Source data

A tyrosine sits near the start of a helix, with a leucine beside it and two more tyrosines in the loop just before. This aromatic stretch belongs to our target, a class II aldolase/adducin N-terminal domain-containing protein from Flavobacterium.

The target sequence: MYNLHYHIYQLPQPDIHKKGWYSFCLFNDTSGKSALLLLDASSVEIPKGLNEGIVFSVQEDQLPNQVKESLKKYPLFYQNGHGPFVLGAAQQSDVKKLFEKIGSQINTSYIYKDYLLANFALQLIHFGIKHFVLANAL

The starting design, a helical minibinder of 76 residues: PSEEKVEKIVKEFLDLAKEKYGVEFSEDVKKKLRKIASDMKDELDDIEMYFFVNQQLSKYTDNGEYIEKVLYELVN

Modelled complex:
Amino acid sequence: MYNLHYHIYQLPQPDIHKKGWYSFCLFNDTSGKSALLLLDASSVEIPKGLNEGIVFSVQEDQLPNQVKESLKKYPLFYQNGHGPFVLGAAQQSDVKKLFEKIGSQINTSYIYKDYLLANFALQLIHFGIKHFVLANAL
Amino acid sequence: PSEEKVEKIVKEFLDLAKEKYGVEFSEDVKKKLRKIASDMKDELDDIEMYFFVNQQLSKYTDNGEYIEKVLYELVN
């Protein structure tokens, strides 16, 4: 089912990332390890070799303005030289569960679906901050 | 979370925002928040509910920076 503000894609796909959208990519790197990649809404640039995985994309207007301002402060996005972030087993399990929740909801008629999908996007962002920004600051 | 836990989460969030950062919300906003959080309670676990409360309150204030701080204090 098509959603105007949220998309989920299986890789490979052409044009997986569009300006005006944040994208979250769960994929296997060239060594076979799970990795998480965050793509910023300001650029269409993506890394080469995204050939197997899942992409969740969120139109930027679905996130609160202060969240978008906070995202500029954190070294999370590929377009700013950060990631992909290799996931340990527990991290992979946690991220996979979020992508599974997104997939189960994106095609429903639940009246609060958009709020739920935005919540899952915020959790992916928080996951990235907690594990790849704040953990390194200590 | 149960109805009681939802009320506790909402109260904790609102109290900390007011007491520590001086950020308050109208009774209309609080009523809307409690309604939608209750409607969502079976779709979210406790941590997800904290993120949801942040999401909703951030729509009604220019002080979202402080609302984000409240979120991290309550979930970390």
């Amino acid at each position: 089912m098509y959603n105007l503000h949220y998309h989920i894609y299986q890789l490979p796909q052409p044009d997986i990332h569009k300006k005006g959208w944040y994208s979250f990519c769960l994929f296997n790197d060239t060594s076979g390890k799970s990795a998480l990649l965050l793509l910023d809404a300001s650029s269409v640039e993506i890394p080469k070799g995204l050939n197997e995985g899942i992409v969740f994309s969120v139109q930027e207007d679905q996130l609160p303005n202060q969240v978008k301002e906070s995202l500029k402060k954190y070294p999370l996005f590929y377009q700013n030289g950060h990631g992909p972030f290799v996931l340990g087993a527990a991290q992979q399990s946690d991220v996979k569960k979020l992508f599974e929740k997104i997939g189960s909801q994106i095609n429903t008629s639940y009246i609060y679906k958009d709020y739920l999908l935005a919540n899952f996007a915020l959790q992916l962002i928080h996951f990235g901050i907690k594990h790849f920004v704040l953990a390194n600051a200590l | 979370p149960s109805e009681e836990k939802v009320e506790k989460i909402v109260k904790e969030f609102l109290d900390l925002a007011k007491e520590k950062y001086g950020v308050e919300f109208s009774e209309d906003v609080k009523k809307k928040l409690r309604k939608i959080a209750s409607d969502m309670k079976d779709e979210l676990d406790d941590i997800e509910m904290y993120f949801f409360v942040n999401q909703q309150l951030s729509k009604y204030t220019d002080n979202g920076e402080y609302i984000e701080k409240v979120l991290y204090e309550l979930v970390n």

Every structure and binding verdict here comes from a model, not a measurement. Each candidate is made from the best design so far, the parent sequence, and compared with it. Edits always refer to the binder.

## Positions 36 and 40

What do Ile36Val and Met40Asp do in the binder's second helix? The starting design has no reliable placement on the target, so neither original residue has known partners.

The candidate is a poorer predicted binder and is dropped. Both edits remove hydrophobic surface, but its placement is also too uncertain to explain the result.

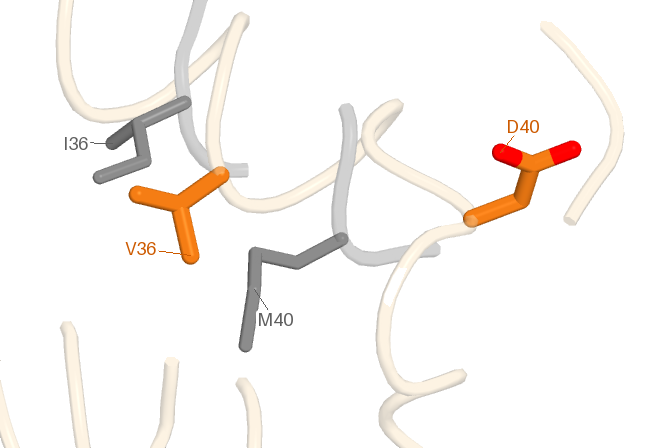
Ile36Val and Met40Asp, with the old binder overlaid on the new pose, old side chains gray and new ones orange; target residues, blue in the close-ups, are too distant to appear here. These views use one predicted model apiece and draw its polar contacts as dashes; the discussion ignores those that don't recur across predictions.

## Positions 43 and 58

* _Task to carry out_
Filter the entries above and return only the lines holding "sequence".

* _Solved problem_
The target sequence: MYNLHYHIYQLPQPDIHKKGWYSFCLFNDTSGKSALLLLDASSVEIPKGLNEGIVFSVQEDQLPNQVKESLKKYPLFYQNGHGPFVLGAAQQSDVKKLFEKIGSQINTSYIYKDYLLANFALQLIHFGIKHFVLANAL
Amino acid sequence: MYNLHYHIYQLPQPDIHKKGWYSFCLFNDTSGKSALLLLDASSVEIPKGLNEGIVFSVQEDQLPNQVKESLKKYPLFYQNGHGPFVLGAAQQSDVKKLFEKIGSQINTSYIYKDYLLANFALQLIHFGIKHFVLANAL
Amino acid sequence: PSEEKVEKIVKEFLDLAKEKYGVEFSEDVKKKLRKIASDMKDELDDIEMYFFVNQQLSKYTDNGEYIEKVLYELVN
Every structure and binding verdict here comes from a model, not a measurement. Each candidate is made from the best design so far, the parent sequence, and compared with it. Edits always refer to the binder.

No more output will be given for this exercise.